I had always gone along with the prevailing view that “Toy Story 2″ was slightly better than its predecessor. Seeing them together reversed my opinion. Whereas “2” benefits from the introduction of cowgirl Jessie and such wonderful conceits as putting Buzz Lightyear on the toy store shelf along with his hundreds of identical brethren, “1” prevails in the end due to its more unified narrative; by contrast, “2,” for all its amusing invention, dawdles on sidings for a while before charging into the action climax. Still, it’s splitting hairs.

A second thought occurs, that after passing the two-hour point of watching the movies together, perhaps enough of a good thing is enough. Will little kids, accustomed to animated films that generally run 90 minutes or less, easily sit through a double bill?

At the Los Angeles press preview, there was only a 10-minute break between features, but most families present for “1” seemed to stick around for the second feature. One moppet didn’t even make it through the first picture, however; only minutes into it, a very young girl, evidently unimpressed by the miracle of 3D, cried, “Get me out of here!” This got one of the biggest laughs of the day, and she apparently got her way, as she was never heard from again.

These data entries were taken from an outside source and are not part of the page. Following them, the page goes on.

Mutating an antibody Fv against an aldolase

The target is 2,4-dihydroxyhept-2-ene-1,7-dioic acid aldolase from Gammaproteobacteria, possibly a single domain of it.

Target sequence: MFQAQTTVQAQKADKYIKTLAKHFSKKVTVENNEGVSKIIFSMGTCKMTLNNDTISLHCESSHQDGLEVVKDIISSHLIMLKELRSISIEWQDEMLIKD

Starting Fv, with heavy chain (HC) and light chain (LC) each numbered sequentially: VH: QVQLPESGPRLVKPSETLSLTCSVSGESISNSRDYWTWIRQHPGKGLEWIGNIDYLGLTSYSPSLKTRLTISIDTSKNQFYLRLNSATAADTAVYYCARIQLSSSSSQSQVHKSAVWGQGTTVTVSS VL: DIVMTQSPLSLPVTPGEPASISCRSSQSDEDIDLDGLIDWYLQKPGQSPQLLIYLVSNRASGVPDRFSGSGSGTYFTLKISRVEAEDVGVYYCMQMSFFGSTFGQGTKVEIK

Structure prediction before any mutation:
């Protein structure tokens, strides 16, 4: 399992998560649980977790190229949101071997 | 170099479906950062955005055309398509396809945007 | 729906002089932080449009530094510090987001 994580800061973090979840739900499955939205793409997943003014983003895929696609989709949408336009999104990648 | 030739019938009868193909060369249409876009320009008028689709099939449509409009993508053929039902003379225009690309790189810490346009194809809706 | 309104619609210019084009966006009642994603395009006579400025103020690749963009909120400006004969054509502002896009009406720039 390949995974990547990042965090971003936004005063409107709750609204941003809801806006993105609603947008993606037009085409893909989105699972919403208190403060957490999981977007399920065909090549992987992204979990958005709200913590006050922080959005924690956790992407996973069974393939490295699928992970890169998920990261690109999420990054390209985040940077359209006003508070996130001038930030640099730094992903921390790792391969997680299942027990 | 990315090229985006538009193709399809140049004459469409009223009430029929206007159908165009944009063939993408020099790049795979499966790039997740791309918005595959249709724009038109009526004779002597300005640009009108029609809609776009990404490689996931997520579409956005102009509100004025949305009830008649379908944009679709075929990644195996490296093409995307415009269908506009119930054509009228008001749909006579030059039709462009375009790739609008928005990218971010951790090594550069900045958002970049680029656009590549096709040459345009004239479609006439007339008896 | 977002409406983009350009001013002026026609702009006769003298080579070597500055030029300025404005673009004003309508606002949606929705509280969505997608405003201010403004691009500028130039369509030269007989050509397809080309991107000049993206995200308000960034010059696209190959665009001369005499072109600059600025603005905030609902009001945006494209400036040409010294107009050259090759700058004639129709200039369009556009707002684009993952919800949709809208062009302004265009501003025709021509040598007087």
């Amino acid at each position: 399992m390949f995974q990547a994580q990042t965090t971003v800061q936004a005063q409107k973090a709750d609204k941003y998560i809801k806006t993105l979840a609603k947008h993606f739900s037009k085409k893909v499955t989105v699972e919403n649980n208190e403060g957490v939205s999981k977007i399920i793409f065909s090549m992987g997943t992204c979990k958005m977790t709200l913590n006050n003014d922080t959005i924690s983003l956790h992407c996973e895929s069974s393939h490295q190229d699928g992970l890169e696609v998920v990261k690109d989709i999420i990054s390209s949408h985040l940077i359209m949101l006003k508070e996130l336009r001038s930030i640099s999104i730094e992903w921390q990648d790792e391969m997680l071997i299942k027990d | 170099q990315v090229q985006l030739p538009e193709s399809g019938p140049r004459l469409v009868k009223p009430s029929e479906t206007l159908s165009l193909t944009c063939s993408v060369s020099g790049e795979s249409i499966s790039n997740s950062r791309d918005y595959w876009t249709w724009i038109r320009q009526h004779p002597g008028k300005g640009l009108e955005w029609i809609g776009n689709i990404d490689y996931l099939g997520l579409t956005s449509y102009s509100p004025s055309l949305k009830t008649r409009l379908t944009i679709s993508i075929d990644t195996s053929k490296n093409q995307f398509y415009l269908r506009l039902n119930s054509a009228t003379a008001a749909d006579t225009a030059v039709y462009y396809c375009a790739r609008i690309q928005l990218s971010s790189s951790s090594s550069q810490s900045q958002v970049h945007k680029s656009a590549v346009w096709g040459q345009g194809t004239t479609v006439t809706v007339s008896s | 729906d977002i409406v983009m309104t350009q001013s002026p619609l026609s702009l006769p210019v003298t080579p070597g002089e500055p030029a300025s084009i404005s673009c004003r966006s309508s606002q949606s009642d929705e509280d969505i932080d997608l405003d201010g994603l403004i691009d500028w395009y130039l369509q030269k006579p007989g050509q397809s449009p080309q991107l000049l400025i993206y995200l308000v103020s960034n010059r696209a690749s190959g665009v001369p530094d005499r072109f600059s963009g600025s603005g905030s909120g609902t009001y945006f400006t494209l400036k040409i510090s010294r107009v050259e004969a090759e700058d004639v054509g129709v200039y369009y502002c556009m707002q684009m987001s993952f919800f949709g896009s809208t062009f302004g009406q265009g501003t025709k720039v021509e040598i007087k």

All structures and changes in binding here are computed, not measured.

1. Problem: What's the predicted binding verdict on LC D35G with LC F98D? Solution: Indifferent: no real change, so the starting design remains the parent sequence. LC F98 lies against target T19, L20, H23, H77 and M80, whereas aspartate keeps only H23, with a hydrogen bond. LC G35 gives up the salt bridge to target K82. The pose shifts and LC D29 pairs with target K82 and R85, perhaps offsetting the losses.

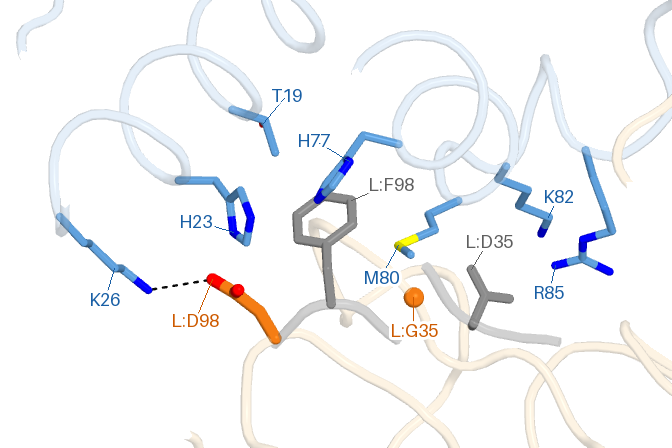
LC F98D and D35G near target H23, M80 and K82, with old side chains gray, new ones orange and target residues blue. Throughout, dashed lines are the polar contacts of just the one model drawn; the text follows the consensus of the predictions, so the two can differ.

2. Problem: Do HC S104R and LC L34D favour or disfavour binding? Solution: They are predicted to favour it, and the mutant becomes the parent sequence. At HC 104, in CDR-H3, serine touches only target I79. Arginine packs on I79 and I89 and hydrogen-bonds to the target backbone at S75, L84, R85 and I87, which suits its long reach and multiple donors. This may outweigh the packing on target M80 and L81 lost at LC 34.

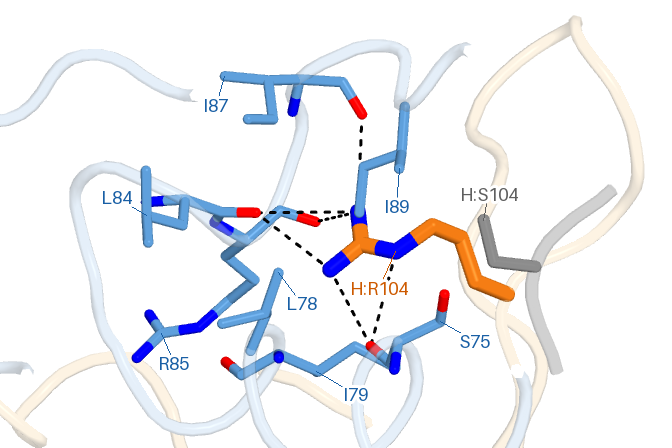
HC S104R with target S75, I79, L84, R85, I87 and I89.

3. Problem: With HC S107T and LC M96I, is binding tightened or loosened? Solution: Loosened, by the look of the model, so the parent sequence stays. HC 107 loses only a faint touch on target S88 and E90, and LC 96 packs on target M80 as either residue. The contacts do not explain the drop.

The talent involved in the first two films went on to produce much of the best animation of the past 15 years, from Lasseter’s impressive track record to such talents as Pete Docter (“Up”) and Andrew Stanton (“Wall-E). “Toy Story 2″ co-director Lee Unkrich directed “Toy Story 3,” set for a June 18, 2010 release.

Does the novelty of 3D wear off, and is it really the big deal it’s being made out to be? After a while, you do get used it and its impact does decrease, or least becomes normalized. If this year’s best 3D animated films are arguably “Coraline” and “Up,” I would posit that the former was strongly enhanced by the format, whereas the latter was fine either way but really didn’t benefit particularly from 3D. So the equivocating answer as to 3D’s value is: It depends.

If the “Toy Story” enhancements fulfill Disney’s monetary dreams, there is no doubt that similar treatment of the other Pixar films, and some of Disney’s as well, will follow. It’s easy to imagine “Monsters, Inc.,” with its rollercoaster conveyer belts, and “The Incredibles” and “Cars,” with their heavy action, being particularly effective in the format.

If nothing else, the “Toy Story” double feature demonstrates that films produced with no thought of 3D can be adapted to it with great success; I’m sure that, after umpteen DVD and Blu-ray special editions, the arrival of “The Wizard of Oz” and “The Lord of the Rings” in 3D is only a matter of time. But “Casablanca” and “His Girl Friday” in 3D? Thanks, but no thanks.